No further information is currently available.
Commentary on Martha Rodriguez et al Accident on I-90 near Worthington
This accident contains some unusual details, but what I tend to focus on more is the part where a commercial truck crashed into a stopped car on the roadway. While far more common than the parts about the victims being storm-chasers, there are still a number of important questions to address about that. For instance: How long was the car stopped in the road before the big rig came along? Were its lights on? What was visibility like in the area? How fast was the truck traveling? Was the truck driver paying attention to his surroundings? And a big one: If winds were strong enough to knock over power poles and tear out trees, and a dangerous thunderstorm blanketed the area, why was the truck even still on the road?
I can't speak to the motives of storm chasers, whether they're academically interested (as the people in this case seemed to be) or just thrill-seekers, but they are generally allowed to make their own decisions about whether they want to travel in or near bad weather. However, professional truck drivers are a different issue.

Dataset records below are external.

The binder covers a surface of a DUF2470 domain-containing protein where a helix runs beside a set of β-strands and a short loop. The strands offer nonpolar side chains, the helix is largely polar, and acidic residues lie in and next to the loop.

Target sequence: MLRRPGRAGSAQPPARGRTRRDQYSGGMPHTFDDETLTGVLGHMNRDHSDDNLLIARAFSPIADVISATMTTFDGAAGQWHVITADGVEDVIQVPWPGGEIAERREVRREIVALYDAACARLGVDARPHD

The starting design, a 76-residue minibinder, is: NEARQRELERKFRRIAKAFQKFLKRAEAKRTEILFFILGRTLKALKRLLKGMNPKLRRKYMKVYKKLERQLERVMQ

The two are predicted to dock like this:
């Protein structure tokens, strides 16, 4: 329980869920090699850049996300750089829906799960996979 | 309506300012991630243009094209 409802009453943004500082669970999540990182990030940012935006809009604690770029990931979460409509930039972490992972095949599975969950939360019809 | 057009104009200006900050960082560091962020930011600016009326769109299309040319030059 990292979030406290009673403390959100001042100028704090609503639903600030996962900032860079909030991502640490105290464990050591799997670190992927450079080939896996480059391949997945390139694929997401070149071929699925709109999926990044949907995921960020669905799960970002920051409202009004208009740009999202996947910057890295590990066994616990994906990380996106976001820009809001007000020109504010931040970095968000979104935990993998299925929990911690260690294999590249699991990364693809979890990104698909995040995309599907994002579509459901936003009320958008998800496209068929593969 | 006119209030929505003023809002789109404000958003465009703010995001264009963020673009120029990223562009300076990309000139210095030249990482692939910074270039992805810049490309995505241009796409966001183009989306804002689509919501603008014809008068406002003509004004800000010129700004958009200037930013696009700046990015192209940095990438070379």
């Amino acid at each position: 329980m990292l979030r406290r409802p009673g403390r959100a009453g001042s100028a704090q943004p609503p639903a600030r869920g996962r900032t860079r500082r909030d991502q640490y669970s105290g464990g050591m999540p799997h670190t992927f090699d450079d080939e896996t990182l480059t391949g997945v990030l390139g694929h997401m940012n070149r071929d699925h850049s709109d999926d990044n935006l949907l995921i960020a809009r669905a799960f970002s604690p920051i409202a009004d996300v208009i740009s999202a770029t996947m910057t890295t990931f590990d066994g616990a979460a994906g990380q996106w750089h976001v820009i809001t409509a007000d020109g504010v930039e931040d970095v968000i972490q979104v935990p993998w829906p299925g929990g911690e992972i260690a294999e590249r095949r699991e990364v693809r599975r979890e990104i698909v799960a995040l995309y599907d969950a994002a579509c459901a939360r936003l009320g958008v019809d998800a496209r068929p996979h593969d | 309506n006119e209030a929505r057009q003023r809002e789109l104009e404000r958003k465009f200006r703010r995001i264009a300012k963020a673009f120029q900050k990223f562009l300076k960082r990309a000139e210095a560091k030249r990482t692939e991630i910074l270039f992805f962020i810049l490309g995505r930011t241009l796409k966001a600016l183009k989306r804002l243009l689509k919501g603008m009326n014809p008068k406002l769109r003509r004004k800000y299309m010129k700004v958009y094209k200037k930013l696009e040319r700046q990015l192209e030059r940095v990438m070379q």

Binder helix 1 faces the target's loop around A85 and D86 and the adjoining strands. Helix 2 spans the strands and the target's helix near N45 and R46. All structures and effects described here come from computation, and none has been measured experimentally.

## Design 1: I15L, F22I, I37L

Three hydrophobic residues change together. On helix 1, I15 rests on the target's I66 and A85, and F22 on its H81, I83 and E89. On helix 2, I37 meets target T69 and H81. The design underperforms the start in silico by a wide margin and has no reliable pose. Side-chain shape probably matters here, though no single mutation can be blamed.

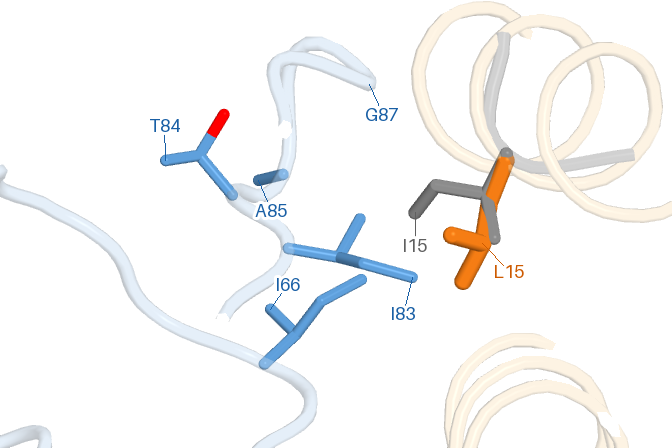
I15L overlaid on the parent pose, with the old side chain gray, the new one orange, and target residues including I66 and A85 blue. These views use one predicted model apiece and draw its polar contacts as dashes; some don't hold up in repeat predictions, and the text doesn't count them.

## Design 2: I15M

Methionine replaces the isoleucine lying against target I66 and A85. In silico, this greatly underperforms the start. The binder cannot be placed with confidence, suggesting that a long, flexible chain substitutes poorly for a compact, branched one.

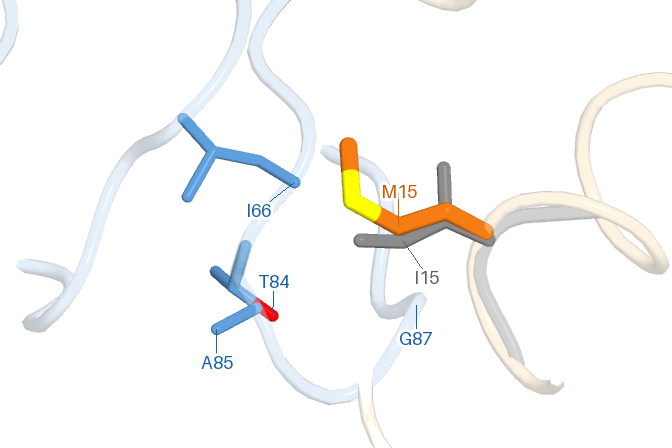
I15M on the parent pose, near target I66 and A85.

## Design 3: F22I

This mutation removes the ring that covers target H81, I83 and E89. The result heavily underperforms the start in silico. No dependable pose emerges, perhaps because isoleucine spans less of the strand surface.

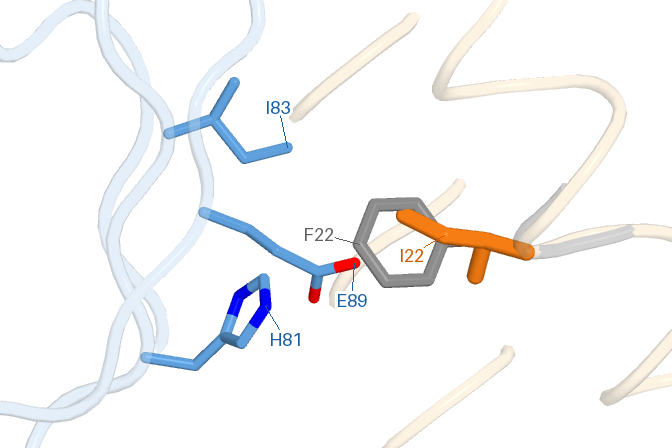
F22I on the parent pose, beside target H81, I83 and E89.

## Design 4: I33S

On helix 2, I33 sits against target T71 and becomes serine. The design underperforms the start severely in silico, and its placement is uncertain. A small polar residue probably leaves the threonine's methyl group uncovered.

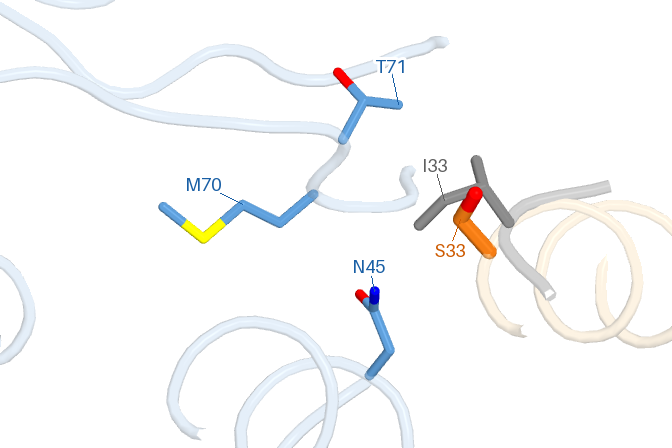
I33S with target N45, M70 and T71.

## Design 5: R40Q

In severe weather or other dangerous conditions, those drivers are required by federal law to slow down significantly or even stop until it's safe to continue. If a truck plowed into the car--which only stopped because power lines were down across its path, something else the truck driver seemingly should have been aware of--during a bad storm, I can't help but wonder if the commercial driver was acting as a reasonably prudent professional should have. If not, he may be at fault and then his employer would have some amends to make to those storm-chasers. Dangerous weather or not, it wasn't the storm that caused serious (and in one case fatal) injuries to those people.